The differential expression of genes including tissue-specific and from eQTL profiling was analysed using aggregated public microarray and RNAseq data available at GTEx86 and MuTHER91. The TSS activity and gene enhancers were studied based on the FANTOM5 project CAGE data92,93, which contains about 900 tissue and cell specimens (http://fantom.gsc.riken.jp/5/). The regulatory enhancer elements and their tissue-specific activity were recovered from Roadmap Epigenomics data94 (http://www.roadmapepigenomics.org/). The differential expression data were extracted from the EMBL-EBI Expression Atlas95, (https://www.ebi.ac.uk/gxa/about.html) Only relevant differential expression results, involving immunity, inflammation, immune- or inflammatory-stimuli and cell activation, infections, cell exposure to bacteria or bacterial components. The adjusted p-value threshold was selected as <0.05 and the absolute value of log2 fold-change as > = 2.5.

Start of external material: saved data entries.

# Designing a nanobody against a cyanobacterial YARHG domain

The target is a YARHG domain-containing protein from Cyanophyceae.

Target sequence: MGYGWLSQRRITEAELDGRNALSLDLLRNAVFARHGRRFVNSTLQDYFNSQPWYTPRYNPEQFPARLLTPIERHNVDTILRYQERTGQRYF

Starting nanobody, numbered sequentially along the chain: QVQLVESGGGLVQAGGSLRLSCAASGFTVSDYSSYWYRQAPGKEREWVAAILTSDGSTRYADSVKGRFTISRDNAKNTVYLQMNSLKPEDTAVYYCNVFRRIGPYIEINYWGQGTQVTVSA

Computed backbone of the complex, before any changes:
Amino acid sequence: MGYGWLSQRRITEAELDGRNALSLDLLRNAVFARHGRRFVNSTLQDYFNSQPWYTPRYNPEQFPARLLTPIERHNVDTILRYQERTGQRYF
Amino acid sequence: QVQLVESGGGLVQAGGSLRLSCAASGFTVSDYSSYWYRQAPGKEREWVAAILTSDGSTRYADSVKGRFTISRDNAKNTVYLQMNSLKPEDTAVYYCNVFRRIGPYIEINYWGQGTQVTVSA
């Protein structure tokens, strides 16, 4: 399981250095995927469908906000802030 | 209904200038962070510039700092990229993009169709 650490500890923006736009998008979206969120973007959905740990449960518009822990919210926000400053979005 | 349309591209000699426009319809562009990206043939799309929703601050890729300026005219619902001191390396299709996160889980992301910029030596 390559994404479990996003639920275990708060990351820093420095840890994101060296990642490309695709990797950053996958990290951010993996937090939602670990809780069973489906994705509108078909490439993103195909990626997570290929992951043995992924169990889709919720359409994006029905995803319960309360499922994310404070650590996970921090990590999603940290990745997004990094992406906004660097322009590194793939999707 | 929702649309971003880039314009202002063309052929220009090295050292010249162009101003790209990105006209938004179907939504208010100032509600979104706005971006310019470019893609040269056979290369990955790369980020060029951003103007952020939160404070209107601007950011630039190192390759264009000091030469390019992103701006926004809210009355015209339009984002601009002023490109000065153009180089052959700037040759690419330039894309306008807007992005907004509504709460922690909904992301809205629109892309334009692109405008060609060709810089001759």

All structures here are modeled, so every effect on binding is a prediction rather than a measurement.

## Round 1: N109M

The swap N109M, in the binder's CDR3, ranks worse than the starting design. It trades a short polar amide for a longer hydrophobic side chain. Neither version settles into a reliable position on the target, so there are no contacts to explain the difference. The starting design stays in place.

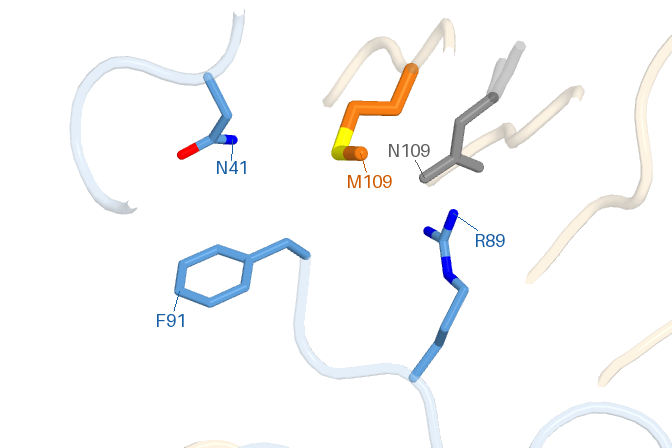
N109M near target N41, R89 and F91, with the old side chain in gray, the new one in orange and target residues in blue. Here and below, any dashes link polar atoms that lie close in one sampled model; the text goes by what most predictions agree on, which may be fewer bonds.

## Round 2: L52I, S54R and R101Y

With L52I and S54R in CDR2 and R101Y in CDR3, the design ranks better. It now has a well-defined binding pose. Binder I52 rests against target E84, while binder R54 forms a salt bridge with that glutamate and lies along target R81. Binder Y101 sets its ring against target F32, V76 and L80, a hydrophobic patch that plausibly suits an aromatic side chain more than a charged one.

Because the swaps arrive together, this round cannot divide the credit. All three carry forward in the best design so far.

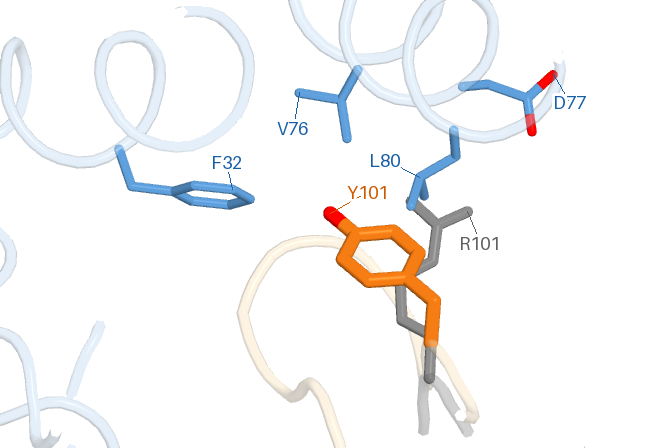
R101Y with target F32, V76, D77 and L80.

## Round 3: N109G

Gene and Protein Network Analyses

Gene-gene pairwise networks were constructed using two main data sources: gene co-expression data and protein-protein interactions. Gene pairs detected in two or more of the co-expression data sets were selected and included in the network analysis. Protein pairs detected in two or more sources were also included in the network analysis (See Supplemental data). Combined co-expression and protein-protein pairwise interactions were searched for direct pairs between query genes or indirect, through gene/protein partner (only one node between query genes allowed). Family-specific sub-networks were also constructed. Tissue-specific gene relations were extracted from the GIANT database37 (http://giant.princeton.edu/; See Supplemental data).

Gene Functional Enrichment Analysis

A functional enrichment analysis was performed using TOPPGENE Suite42 (https://toppgene.cchmc.org) and GeneTrail241 (http://genetrail2.bioinf.uni-sb.de/) Genomics tool. The significantly enriched GO categories were visualized using REVIGO96 (http://revigo.irb.hr/).

Data availability

In adherence with the confidentiality requirements by The National Bioethics Committee (NBC) of Iceland, individual sequences or genotype data cannot be publicly shared. All summary data generated or analyzed during this study are included in the article and its Supplementary Information files.